● **Your task**: From the entries below, copy every line that has the word "less".

##### Input material #####

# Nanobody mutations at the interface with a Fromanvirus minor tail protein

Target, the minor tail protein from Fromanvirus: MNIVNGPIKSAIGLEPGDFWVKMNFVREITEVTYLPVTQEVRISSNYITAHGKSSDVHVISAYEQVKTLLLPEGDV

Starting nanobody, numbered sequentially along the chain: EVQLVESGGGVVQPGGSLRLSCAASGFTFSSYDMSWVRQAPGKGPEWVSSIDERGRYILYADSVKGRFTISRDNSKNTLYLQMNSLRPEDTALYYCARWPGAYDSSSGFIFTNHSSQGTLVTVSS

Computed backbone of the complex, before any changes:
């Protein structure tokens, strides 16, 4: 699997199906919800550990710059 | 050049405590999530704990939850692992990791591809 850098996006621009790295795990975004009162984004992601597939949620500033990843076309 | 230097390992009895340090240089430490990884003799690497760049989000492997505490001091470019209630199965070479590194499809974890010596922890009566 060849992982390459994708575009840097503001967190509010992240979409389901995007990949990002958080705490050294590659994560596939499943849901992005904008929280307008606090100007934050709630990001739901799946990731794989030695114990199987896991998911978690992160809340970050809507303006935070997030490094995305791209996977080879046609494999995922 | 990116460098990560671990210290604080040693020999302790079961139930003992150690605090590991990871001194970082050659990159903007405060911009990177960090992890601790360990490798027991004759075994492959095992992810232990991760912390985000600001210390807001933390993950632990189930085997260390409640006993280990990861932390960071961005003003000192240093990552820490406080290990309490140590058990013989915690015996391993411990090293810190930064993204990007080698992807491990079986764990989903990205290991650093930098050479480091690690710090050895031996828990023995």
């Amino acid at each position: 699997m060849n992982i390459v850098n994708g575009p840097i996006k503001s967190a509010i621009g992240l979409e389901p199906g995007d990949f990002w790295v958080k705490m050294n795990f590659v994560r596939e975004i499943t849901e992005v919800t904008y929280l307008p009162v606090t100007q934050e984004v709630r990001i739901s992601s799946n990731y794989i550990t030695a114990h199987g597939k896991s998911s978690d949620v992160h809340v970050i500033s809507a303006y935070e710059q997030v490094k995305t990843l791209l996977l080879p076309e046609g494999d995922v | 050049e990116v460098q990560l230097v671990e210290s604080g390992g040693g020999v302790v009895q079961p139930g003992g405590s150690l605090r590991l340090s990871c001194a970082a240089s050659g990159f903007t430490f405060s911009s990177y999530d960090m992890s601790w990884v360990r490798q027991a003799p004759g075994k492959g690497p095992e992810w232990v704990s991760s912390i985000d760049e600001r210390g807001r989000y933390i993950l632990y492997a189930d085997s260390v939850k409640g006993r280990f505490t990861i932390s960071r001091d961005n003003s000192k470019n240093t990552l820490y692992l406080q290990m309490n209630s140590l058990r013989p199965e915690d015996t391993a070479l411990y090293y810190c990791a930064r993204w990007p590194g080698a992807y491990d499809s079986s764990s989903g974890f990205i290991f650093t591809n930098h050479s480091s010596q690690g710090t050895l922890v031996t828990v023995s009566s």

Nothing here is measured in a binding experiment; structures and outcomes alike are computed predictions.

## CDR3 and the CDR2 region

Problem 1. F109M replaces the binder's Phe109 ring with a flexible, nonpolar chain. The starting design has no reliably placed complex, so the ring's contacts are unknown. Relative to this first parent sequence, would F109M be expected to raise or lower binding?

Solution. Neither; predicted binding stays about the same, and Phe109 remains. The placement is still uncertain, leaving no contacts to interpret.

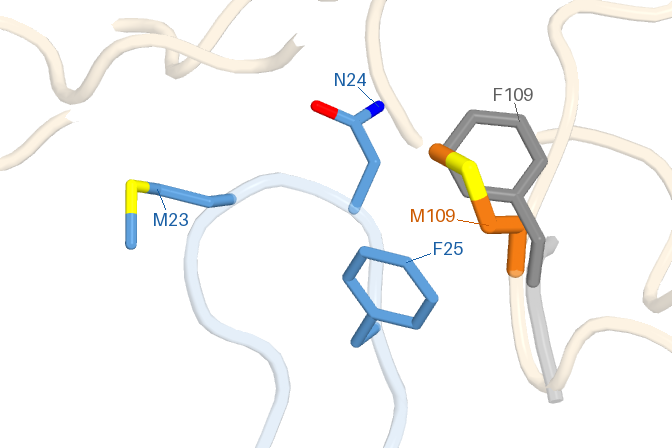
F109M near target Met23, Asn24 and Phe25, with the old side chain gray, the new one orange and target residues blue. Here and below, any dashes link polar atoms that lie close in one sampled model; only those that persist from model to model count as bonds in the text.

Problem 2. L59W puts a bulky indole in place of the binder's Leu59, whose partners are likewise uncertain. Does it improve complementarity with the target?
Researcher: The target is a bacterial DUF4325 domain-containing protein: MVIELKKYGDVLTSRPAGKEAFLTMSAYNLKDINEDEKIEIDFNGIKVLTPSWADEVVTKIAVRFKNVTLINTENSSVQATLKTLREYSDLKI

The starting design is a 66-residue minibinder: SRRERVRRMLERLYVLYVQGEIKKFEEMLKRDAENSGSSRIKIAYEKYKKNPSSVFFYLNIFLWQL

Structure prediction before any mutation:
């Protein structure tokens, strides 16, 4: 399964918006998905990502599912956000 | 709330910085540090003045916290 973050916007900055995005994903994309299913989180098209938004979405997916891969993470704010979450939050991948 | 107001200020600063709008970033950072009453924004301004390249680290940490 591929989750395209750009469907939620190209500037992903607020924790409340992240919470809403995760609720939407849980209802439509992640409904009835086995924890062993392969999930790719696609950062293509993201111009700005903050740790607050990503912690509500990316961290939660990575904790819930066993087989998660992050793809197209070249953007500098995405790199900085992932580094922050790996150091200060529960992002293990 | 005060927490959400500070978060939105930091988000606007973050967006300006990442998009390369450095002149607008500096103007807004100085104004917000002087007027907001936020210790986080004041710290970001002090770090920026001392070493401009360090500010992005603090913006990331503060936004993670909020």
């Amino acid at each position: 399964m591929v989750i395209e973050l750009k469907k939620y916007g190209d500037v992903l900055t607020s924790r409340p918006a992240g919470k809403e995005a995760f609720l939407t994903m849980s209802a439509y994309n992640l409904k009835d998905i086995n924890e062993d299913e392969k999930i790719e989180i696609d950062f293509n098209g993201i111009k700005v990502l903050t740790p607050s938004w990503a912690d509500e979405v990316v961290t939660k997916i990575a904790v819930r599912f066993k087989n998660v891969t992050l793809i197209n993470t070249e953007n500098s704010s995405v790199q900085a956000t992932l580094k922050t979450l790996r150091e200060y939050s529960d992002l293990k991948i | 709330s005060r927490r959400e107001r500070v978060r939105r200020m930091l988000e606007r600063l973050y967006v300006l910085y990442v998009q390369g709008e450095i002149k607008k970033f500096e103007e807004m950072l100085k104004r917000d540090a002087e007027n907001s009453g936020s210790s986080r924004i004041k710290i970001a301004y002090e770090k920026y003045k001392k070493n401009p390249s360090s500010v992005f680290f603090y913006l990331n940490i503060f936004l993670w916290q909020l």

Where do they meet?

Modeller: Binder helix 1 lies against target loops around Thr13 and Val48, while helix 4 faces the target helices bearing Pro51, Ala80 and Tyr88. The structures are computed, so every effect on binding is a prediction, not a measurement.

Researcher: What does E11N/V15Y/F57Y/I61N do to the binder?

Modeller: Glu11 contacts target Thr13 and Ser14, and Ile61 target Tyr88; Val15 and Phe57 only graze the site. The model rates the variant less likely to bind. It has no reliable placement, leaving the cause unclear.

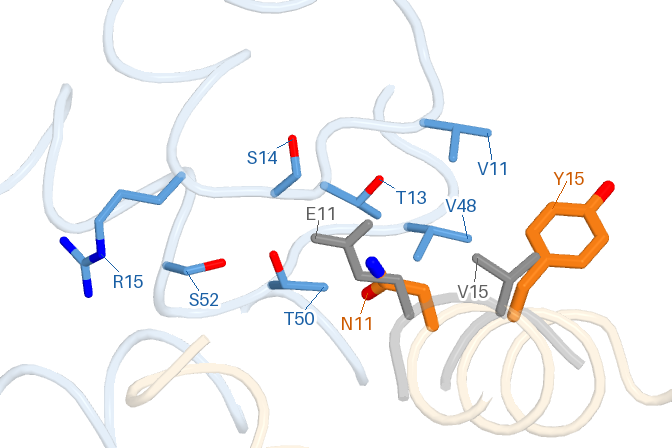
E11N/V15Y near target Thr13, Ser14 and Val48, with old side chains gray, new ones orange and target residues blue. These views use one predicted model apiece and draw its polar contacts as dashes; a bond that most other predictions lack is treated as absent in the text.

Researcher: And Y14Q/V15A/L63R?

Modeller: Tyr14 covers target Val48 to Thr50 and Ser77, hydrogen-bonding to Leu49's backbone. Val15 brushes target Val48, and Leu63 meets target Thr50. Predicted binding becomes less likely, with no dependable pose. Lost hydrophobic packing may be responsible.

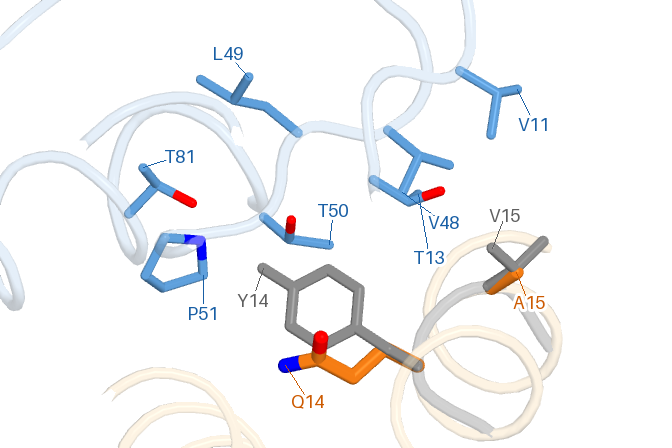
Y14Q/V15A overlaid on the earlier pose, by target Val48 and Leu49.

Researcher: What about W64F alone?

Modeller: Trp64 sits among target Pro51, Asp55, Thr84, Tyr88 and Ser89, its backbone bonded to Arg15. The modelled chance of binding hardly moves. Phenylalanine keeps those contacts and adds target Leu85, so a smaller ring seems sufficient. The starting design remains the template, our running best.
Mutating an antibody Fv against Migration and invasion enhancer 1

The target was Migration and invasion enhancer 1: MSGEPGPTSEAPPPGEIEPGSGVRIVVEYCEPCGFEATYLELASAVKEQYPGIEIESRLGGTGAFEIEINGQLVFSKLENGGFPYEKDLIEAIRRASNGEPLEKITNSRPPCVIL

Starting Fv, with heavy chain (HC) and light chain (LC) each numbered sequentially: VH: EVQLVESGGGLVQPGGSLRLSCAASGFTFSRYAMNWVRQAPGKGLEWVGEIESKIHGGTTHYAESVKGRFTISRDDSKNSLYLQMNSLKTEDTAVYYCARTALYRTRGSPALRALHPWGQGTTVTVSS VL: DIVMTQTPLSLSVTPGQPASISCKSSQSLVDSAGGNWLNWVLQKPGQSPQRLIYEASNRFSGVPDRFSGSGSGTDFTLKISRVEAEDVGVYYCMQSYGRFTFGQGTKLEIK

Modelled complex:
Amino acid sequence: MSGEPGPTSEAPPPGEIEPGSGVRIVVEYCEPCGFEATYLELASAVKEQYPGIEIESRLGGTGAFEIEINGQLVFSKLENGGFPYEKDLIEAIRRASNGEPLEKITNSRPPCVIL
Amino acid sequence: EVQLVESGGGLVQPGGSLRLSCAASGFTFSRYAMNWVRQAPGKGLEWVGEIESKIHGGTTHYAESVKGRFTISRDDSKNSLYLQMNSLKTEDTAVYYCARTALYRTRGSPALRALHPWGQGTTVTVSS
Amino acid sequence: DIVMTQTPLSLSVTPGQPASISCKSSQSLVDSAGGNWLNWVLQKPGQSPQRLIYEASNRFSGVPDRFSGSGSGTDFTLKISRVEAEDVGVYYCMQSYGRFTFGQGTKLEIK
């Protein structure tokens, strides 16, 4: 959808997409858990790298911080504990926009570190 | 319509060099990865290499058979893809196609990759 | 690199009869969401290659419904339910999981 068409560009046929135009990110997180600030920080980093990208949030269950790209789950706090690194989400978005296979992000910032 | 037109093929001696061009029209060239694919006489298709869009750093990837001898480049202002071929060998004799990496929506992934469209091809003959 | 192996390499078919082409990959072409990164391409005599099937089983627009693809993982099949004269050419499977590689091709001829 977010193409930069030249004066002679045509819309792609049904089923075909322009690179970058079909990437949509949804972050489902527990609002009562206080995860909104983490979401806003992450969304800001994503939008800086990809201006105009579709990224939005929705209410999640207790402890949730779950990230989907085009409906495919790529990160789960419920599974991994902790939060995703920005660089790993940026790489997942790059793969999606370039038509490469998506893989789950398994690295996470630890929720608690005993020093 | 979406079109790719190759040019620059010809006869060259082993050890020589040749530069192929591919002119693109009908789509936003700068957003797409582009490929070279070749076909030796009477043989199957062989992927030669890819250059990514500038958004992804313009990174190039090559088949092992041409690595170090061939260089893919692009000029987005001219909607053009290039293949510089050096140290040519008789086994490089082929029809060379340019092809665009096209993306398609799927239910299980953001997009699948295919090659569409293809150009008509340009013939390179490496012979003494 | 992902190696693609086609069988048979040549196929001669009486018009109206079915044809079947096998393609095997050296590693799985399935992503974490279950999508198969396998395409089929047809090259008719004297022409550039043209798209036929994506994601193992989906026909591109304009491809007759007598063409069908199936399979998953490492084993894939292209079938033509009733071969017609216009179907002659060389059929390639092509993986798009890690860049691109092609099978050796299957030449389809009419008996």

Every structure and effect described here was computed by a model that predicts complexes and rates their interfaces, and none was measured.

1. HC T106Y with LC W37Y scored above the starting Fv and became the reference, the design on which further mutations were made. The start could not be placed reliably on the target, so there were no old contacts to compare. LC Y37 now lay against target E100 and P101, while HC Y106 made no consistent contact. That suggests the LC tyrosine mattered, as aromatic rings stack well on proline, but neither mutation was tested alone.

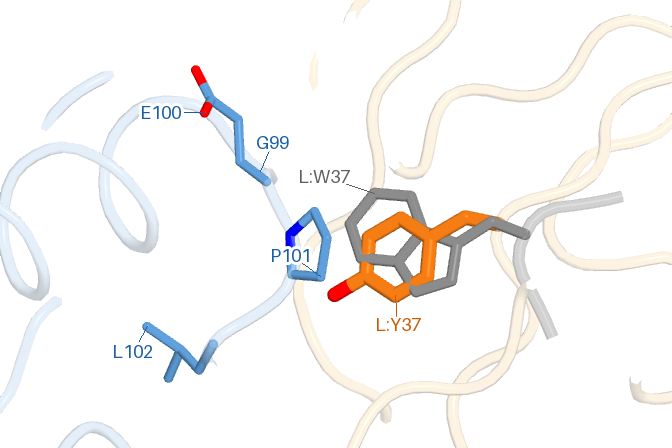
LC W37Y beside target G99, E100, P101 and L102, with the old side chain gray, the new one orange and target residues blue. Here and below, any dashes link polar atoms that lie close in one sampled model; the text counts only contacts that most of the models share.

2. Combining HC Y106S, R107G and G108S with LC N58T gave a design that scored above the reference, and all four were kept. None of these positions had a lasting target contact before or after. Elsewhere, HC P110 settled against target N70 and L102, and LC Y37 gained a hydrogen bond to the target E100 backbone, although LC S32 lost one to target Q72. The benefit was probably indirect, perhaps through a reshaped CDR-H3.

#####

● **Exercise solution**:
Modeller: Glu11 contacts target Thr13 and Ser14, and Ile61 target Tyr88; Val15 and Phe57 only graze the site. The model rates the variant less likely to bind. It has no reliable placement, leaving the cause unclear.
Modeller: Tyr14 covers target Val48 to Thr50 and Ser77, hydrogen-bonding to Leu49's backbone. Val15 brushes target Val48, and Leu63 meets target Thr50. Predicted binding becomes less likely, with no dependable pose. Lost hydrophobic packing may be responsible.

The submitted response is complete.